▸ **Problem to solve**
When a line in the data below includes "strand", count it; then give only the total.

── Listed entries ──

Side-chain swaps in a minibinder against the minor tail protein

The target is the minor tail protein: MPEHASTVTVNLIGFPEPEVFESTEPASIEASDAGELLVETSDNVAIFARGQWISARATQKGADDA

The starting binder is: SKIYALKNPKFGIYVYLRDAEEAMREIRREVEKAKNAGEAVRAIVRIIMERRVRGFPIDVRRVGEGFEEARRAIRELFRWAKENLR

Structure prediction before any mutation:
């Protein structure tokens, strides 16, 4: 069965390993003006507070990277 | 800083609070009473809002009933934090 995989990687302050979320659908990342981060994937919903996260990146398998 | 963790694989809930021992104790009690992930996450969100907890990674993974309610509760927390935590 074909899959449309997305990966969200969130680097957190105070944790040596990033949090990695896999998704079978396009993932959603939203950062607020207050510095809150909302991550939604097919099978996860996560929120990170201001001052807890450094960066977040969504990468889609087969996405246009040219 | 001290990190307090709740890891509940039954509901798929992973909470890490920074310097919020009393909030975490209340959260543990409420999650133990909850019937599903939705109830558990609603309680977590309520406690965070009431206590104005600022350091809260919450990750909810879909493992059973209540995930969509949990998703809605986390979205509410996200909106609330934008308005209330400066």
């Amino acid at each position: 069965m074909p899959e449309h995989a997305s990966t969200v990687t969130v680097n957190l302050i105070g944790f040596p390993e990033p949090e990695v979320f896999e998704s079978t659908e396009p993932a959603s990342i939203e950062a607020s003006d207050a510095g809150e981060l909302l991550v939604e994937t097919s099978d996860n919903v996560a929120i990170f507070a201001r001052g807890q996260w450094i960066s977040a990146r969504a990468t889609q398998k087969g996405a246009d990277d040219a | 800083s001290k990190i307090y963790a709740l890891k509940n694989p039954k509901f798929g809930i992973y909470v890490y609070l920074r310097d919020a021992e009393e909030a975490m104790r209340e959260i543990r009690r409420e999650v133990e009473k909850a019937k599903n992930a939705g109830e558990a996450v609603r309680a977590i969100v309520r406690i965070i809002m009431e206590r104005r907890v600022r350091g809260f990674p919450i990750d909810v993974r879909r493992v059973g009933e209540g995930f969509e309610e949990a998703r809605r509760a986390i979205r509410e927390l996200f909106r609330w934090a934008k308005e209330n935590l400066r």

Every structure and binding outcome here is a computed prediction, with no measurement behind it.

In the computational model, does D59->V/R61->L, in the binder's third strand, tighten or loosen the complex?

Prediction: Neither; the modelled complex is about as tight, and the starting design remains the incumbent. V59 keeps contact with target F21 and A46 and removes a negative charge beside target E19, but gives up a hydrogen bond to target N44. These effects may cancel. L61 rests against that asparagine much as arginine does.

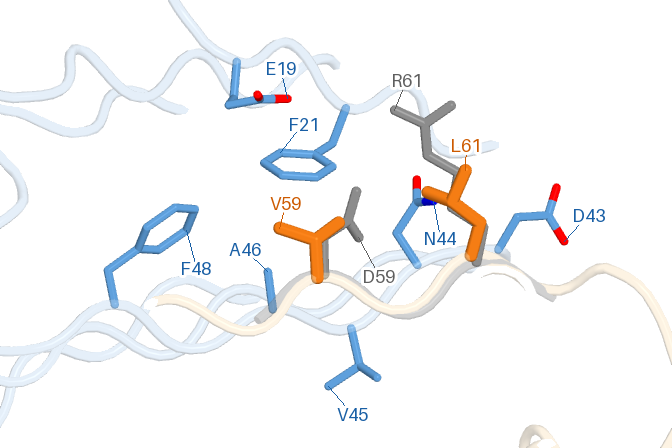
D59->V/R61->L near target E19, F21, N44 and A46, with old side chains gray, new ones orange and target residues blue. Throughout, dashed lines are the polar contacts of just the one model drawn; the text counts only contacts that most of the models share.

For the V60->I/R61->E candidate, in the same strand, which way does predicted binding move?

───

▸ **Expected output**
2